PROBLEM REQUIREMENTS =>
Return only the lines below starting at the line containing "Scientist: Back on" and ending at the line containing "Scientist: And Gly25Glu, within", both included, exactly as they are and with no pictures.
··· MATERIAL SHOWN ···
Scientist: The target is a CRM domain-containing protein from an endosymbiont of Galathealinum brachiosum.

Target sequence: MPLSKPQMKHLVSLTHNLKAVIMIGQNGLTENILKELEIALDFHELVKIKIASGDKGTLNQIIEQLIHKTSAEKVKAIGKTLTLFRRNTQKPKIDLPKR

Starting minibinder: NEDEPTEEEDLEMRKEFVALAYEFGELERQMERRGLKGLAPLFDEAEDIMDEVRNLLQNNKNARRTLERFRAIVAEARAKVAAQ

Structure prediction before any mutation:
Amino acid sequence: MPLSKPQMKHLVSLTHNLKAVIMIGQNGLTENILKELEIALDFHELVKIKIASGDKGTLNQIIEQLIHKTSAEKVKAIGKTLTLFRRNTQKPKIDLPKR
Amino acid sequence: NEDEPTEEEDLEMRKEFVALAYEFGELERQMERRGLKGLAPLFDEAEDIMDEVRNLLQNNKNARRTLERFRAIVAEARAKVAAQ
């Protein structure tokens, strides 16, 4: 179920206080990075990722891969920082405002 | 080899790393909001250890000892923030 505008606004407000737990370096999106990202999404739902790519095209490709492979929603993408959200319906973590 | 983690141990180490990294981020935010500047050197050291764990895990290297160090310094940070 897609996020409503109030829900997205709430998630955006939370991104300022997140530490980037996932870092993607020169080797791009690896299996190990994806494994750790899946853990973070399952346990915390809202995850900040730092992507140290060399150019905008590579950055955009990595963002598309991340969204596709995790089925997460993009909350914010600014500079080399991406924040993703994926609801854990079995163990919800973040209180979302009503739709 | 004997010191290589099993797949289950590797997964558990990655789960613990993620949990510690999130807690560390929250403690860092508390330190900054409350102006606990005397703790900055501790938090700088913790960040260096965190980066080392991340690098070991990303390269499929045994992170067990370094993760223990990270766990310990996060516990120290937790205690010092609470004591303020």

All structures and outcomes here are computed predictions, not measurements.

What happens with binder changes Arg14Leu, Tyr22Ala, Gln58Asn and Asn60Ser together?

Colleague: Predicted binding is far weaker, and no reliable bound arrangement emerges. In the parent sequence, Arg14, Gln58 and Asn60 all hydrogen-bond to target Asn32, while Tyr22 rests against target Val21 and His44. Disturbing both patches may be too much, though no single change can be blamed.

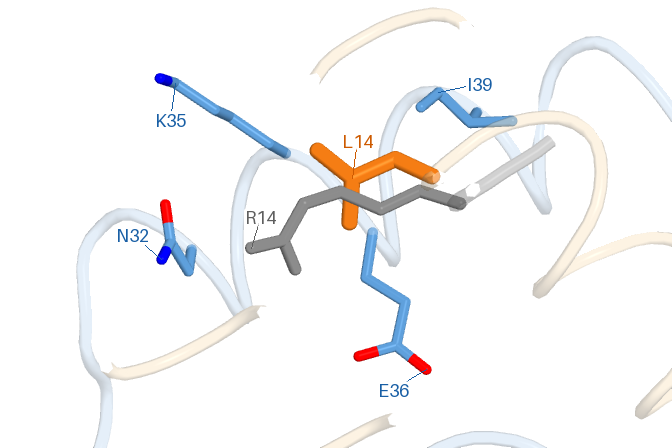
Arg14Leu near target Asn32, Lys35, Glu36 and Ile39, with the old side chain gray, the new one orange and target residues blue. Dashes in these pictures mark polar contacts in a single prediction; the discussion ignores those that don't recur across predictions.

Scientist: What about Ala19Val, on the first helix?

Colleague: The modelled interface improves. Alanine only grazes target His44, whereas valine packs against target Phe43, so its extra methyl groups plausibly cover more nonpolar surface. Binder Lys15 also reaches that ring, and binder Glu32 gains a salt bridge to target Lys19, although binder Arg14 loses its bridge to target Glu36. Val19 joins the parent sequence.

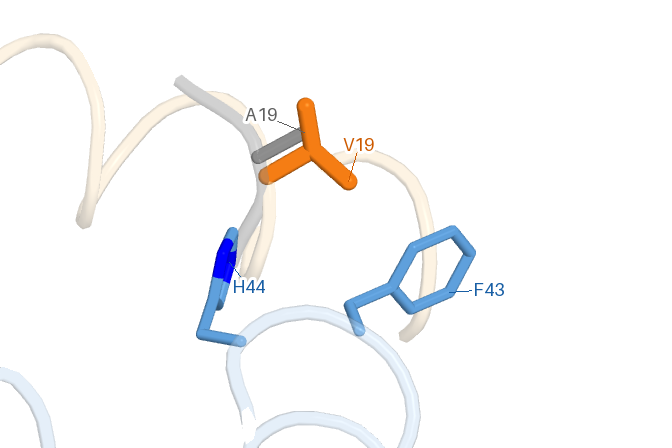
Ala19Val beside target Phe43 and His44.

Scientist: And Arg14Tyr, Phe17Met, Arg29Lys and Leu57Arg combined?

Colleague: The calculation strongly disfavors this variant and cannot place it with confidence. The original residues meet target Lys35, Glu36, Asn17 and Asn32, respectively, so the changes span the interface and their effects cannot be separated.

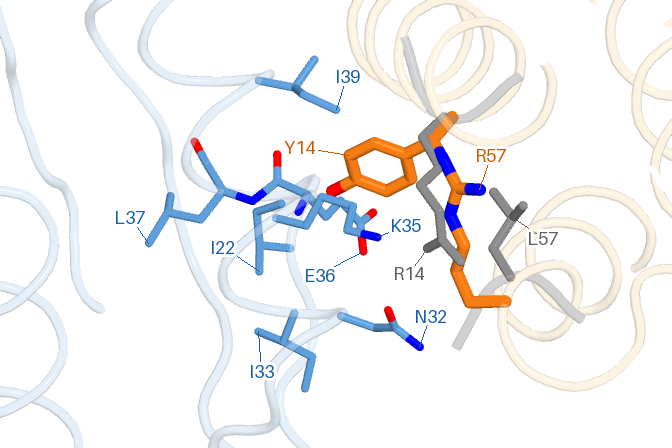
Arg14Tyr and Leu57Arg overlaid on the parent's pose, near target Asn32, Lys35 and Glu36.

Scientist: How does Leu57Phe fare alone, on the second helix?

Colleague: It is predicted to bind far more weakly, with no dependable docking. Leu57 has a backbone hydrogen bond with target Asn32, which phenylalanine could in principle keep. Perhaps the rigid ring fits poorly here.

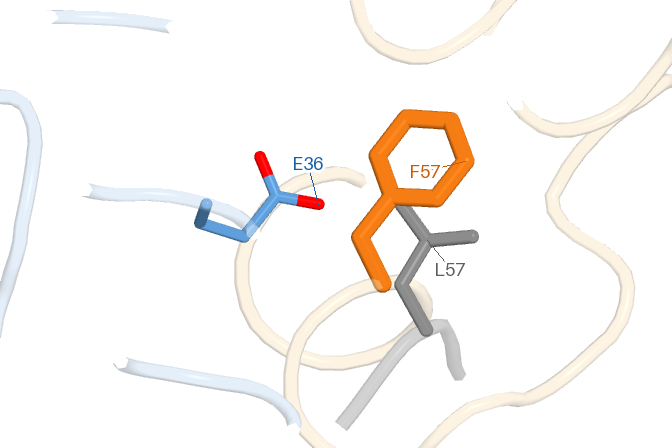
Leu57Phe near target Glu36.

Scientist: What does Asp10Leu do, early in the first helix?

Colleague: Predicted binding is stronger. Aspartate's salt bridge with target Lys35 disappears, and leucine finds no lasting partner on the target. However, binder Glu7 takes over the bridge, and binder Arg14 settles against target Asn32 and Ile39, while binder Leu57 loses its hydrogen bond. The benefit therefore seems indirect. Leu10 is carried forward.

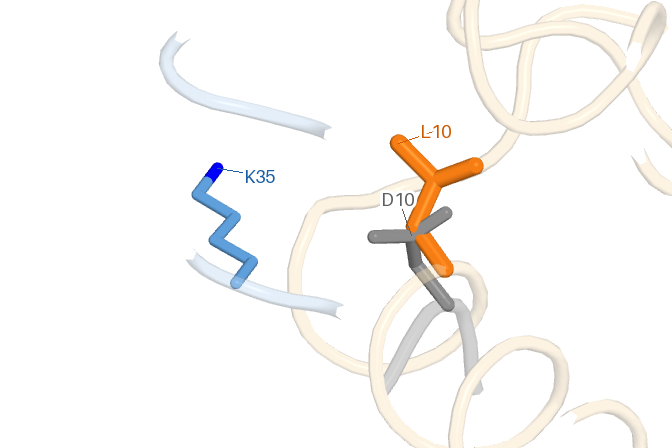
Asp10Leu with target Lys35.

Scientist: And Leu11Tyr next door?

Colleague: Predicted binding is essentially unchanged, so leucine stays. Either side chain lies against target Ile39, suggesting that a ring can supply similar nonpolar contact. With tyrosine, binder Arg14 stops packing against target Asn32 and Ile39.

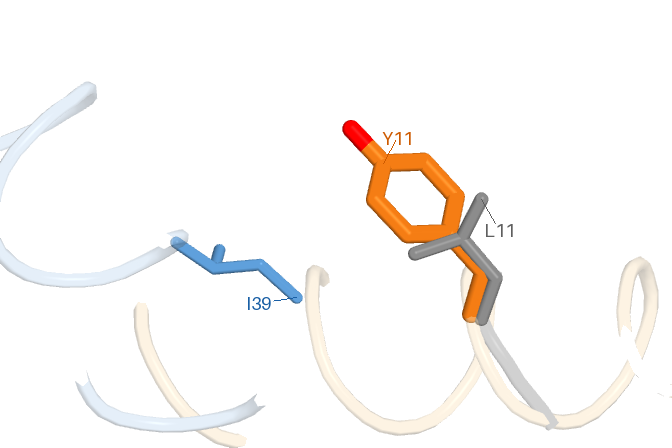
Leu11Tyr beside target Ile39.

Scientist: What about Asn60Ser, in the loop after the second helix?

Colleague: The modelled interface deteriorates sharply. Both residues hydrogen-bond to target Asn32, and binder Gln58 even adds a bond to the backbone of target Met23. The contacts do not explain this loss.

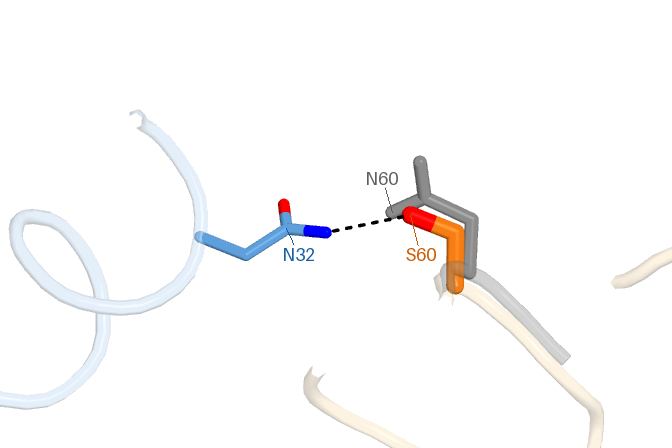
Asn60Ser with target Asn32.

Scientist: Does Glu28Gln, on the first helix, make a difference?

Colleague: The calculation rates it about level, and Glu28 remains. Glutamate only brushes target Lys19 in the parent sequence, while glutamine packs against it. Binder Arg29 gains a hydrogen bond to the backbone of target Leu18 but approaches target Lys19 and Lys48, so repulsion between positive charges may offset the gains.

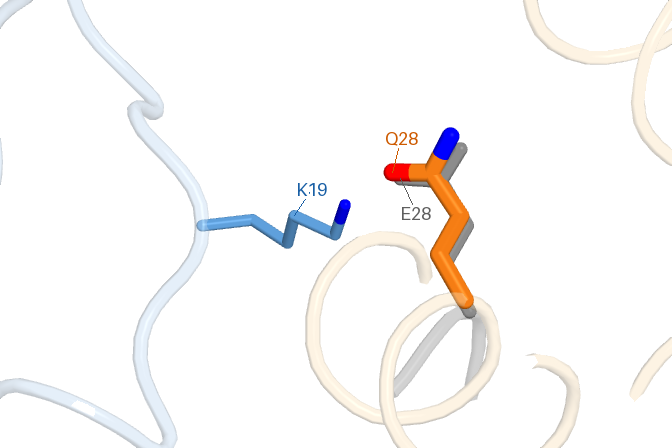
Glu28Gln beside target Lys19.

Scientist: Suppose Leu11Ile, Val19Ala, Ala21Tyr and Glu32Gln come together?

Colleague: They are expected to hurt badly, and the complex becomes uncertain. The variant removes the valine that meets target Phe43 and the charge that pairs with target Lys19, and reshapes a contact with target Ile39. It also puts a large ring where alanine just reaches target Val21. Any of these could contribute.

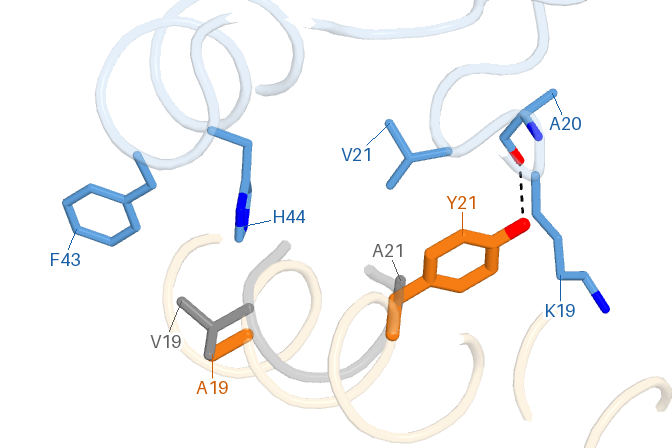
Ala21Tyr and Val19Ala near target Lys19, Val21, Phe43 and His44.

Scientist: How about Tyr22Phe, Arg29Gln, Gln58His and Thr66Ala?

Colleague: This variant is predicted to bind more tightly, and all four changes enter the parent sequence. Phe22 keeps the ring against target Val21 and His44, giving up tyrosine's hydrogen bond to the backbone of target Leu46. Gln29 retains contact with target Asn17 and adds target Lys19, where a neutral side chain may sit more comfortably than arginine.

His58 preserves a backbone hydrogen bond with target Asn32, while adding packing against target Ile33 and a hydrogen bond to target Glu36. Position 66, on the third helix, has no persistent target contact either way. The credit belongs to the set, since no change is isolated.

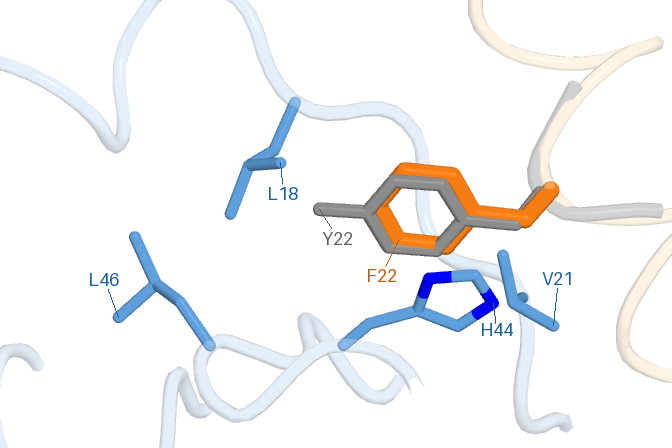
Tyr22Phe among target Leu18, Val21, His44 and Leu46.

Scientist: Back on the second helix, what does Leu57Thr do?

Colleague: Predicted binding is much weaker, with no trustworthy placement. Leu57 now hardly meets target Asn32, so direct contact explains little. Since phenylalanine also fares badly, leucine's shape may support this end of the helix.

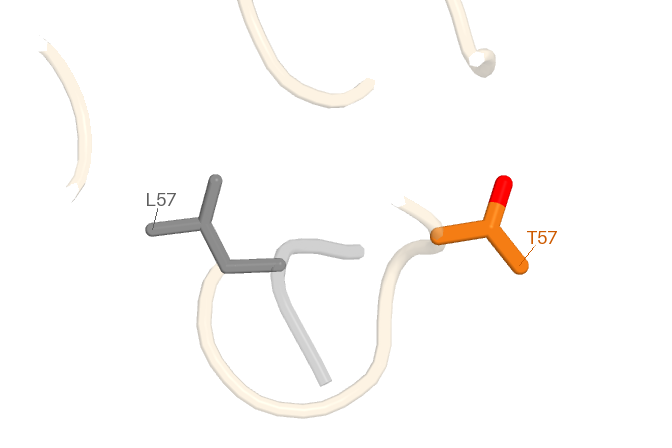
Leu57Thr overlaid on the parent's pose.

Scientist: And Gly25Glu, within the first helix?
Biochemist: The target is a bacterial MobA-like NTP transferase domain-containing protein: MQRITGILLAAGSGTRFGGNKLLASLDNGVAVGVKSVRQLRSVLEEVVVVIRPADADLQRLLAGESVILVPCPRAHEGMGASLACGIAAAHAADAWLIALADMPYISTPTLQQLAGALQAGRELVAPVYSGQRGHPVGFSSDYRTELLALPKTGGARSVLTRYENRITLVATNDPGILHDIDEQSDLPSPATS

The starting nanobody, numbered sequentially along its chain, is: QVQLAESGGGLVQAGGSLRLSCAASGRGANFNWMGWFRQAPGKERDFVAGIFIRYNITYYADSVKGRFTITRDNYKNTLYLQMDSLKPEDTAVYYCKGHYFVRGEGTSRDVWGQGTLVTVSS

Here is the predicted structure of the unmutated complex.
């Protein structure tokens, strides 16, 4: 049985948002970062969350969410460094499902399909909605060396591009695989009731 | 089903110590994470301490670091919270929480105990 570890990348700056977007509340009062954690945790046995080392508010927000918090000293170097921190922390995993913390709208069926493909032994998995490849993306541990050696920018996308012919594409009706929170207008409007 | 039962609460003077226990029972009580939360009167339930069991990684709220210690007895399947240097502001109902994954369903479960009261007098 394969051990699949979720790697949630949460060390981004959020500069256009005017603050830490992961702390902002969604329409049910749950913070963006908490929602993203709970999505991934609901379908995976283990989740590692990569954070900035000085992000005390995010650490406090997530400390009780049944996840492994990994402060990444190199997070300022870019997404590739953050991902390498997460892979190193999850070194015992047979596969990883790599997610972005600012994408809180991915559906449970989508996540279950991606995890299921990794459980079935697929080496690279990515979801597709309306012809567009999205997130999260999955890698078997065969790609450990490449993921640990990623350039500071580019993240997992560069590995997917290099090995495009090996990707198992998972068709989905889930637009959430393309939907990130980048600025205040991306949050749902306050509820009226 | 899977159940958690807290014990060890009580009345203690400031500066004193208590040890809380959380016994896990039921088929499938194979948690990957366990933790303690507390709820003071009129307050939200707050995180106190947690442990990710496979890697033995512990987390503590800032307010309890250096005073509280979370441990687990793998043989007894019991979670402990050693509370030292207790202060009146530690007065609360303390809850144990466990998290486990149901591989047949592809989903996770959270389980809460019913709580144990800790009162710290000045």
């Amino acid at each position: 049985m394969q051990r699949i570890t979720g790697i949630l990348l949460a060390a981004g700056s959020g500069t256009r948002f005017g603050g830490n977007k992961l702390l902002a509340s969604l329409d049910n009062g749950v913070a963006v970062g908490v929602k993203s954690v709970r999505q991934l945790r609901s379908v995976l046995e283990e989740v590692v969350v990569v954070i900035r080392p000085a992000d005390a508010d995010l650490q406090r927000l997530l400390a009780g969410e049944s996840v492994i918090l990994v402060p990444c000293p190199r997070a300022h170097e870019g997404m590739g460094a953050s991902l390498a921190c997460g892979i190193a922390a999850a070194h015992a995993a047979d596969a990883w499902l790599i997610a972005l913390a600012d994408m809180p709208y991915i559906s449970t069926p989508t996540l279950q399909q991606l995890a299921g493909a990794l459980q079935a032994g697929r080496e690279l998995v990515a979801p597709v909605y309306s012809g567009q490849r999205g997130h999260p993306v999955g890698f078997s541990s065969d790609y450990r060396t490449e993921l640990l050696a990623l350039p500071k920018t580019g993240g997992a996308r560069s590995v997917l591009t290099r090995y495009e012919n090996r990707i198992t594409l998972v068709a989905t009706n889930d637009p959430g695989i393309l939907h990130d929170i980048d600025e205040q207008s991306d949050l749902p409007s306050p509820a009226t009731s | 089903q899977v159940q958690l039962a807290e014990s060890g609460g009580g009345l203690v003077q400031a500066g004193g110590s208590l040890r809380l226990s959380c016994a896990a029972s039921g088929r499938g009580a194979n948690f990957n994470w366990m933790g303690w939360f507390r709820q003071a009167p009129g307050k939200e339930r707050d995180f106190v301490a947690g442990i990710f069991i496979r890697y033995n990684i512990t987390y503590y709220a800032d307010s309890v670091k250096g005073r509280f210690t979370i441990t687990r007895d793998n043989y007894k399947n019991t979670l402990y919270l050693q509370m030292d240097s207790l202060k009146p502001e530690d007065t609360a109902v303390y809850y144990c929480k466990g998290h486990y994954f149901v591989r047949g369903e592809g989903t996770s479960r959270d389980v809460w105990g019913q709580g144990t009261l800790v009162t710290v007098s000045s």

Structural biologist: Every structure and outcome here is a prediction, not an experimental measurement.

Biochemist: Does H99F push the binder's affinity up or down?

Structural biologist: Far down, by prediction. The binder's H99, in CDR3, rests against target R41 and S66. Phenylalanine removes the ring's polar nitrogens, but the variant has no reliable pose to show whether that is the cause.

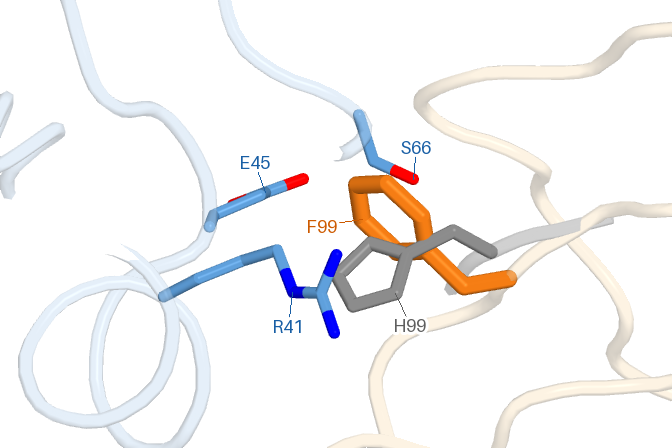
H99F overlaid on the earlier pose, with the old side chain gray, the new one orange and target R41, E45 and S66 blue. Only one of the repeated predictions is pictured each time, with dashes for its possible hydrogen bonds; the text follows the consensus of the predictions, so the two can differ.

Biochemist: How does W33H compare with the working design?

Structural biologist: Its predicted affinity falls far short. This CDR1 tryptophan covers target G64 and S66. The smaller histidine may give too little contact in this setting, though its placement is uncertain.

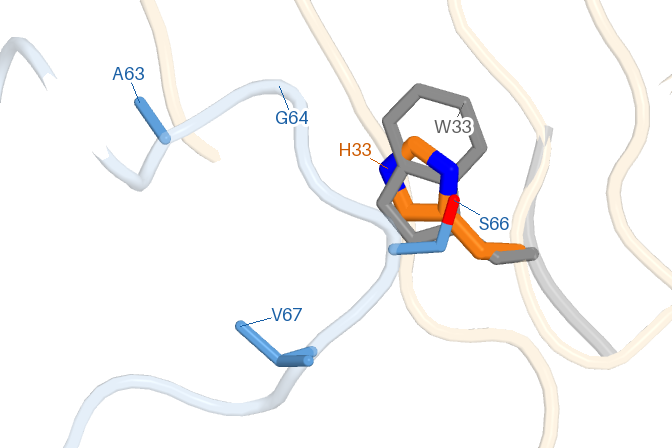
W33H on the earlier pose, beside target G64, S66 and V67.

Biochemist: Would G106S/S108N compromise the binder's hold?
···
ANSWER TO THIS PROBLEM =>
Scientist: Back on the second helix, what does Leu57Thr do?

Colleague: Predicted binding is much weaker, with no trustworthy placement. Leu57 now hardly meets target Asn32, so direct contact explains little. Since phenylalanine also fares badly, leucine's shape may support this end of the helix.

Leu57Thr overlaid on the parent's pose.

Scientist: And Gly25Glu, within the first helix?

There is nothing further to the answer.